Trust International Paper Corporation
- Industry: Pulp and paper
- Founded: 1987; 39 years ago in Mabalacat, Philippines
- Founders: Elon Ting Sylvia S. Y. Chen
- Headquarters: Mabalacat, Pampanga, Philippines
- Area served: Worldwide
- Products: Newsprint, recycled paper
- Website: www.tipco.com.ph

= Trust International Paper Corporation =

Pulp and paper company in the Philippines

Trust International Paper Corporation (TIPCO) is a Philippine pulp and paper company which is known for manufacturing newsprint, newsprint, printing and writing-grade paper from recycled materials.

==History==
Trust International Paper Corporation was established in 1987 in Mabalacat, Pampanga by Elon Ting and Sylvia S. Y. Chen.

In the early 2000s, its overseas markets included Singapore, Taiwan, Hong Kong, mainland China, Thailand, Malaysia, India and Hawaii in the United States.

American-born Filipino Mayleen Ting, the daughter of the founders, took over TIPCO's management in 2008.

TIPCO in 2014 sought government intervention in newsprint imports through safeguard measures that would impose higher duties on imported newsprint arguing the level of importation and price dumping is hurting the domestic industry.

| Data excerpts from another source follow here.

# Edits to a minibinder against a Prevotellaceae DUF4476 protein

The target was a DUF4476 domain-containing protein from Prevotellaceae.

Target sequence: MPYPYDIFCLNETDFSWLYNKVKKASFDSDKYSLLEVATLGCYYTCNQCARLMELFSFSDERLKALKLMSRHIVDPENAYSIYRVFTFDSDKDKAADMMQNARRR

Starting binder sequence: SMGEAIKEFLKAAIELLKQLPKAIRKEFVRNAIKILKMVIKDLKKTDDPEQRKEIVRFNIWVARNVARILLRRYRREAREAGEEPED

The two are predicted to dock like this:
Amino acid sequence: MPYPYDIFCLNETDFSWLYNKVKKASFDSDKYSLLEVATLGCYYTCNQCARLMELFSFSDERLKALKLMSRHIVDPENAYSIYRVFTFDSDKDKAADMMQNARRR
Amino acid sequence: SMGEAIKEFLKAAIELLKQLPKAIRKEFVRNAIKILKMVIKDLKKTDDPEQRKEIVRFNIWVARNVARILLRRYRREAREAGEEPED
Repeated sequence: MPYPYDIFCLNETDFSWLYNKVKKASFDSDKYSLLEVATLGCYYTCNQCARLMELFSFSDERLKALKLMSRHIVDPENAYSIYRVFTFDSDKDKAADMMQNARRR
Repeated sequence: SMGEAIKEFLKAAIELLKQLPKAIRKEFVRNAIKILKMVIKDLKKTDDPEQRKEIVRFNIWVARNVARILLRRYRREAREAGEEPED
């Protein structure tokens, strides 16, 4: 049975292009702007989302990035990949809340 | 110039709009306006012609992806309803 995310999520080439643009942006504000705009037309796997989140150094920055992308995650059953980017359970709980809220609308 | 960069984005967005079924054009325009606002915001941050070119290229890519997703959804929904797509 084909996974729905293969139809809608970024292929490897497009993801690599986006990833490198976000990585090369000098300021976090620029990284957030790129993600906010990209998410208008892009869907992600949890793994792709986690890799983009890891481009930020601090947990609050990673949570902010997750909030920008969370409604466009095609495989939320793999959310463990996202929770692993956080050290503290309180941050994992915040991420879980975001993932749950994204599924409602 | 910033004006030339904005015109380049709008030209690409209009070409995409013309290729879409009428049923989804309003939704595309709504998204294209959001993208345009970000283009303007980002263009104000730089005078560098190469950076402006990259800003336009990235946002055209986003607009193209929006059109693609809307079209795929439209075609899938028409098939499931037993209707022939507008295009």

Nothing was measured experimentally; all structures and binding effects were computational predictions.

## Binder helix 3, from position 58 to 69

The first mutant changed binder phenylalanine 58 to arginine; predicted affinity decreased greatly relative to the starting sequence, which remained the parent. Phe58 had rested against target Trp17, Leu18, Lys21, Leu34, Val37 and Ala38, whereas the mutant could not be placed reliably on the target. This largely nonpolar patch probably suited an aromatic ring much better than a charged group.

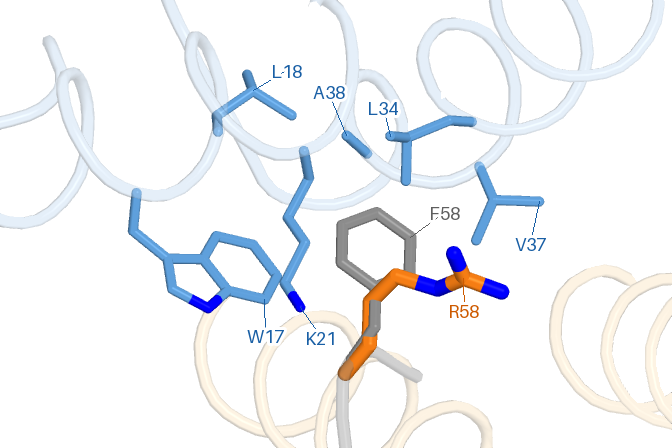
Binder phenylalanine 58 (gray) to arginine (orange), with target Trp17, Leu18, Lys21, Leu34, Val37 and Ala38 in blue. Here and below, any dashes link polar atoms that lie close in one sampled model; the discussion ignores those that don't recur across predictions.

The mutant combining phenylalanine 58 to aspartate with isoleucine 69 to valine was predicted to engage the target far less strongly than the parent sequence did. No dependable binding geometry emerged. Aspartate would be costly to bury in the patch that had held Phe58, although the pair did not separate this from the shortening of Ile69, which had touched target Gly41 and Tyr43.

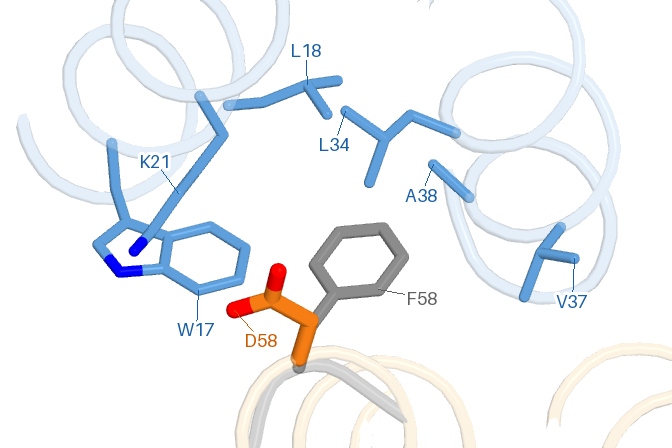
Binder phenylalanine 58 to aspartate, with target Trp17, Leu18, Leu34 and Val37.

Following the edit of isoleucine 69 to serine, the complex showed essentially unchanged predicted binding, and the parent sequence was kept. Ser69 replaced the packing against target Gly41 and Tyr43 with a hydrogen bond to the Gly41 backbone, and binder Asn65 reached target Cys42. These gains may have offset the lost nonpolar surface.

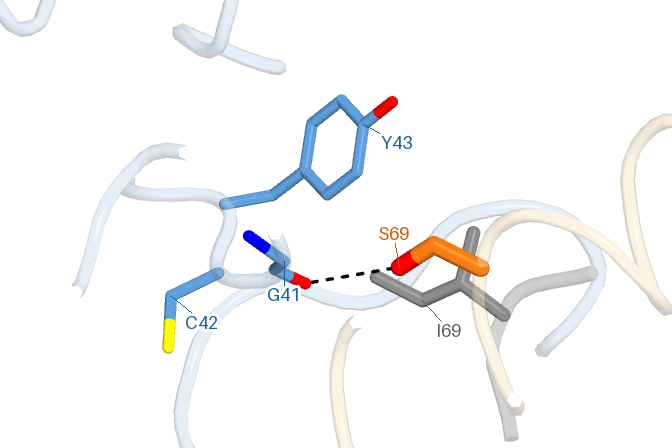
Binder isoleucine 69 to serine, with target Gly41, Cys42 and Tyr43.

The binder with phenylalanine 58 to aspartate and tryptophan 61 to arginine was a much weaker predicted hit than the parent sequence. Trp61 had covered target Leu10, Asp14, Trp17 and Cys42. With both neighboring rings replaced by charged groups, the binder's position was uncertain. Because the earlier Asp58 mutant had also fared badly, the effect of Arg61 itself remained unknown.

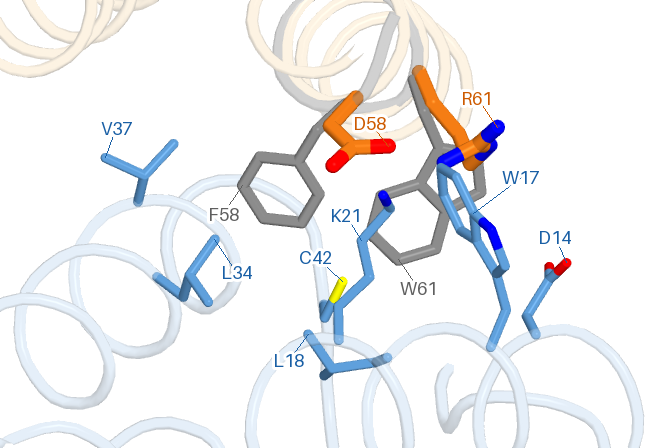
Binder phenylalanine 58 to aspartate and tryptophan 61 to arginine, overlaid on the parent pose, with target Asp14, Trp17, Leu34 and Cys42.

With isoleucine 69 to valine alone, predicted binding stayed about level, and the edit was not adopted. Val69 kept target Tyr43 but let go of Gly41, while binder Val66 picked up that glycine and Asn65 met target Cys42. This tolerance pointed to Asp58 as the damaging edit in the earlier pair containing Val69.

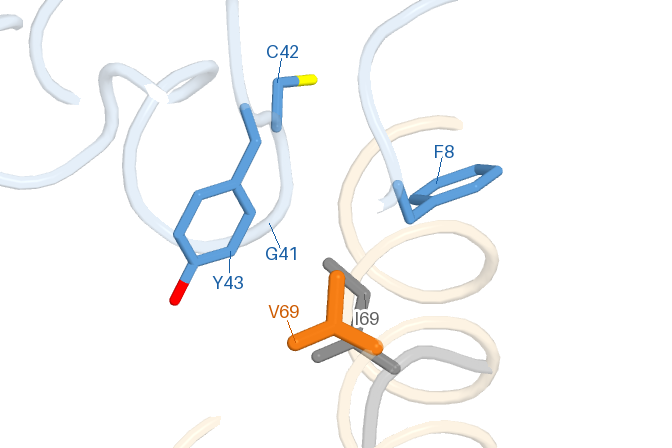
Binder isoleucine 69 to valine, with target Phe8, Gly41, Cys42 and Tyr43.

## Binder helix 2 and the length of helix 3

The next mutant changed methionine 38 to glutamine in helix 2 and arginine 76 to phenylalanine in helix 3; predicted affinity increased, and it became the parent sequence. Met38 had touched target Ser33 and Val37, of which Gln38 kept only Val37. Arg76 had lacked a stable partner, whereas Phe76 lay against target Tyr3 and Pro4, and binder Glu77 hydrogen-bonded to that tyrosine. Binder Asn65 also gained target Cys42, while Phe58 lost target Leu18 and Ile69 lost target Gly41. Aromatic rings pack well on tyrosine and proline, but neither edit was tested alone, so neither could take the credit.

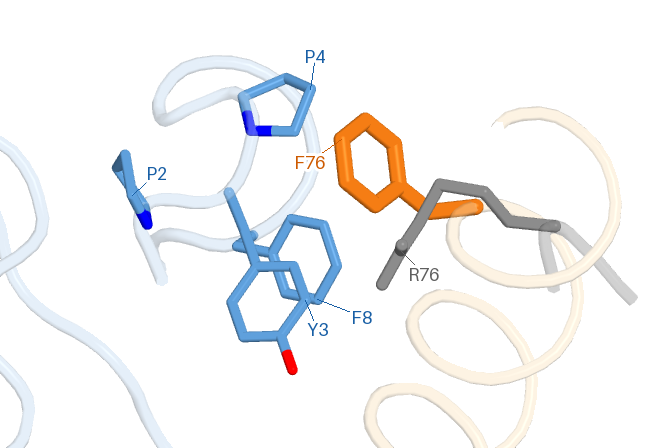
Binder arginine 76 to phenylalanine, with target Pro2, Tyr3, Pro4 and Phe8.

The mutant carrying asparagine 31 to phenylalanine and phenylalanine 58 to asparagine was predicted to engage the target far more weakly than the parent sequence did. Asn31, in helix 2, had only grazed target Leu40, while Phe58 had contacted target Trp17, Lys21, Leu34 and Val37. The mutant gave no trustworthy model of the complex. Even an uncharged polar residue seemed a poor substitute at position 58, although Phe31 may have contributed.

The national government granted the safeguard measure but to a lesser extent than TIPCO proposed which led to the company deferring its investment plans.

In 2014, TIPCO reportedly was the largest paper company in the Philippines, having an annual production capacity of 230,000 MT for paper-based products including newsprint and writing paper.

In 2020, due to the government mandated temporary shutdown of all business, including manufacturing operations, during COVID-19 pandemic, TIPCO temporarily suspended its production. However, in 2020, the Group restructured and rebranded under TIPCO Group, Inc. to accommodate for its various operations and businesses.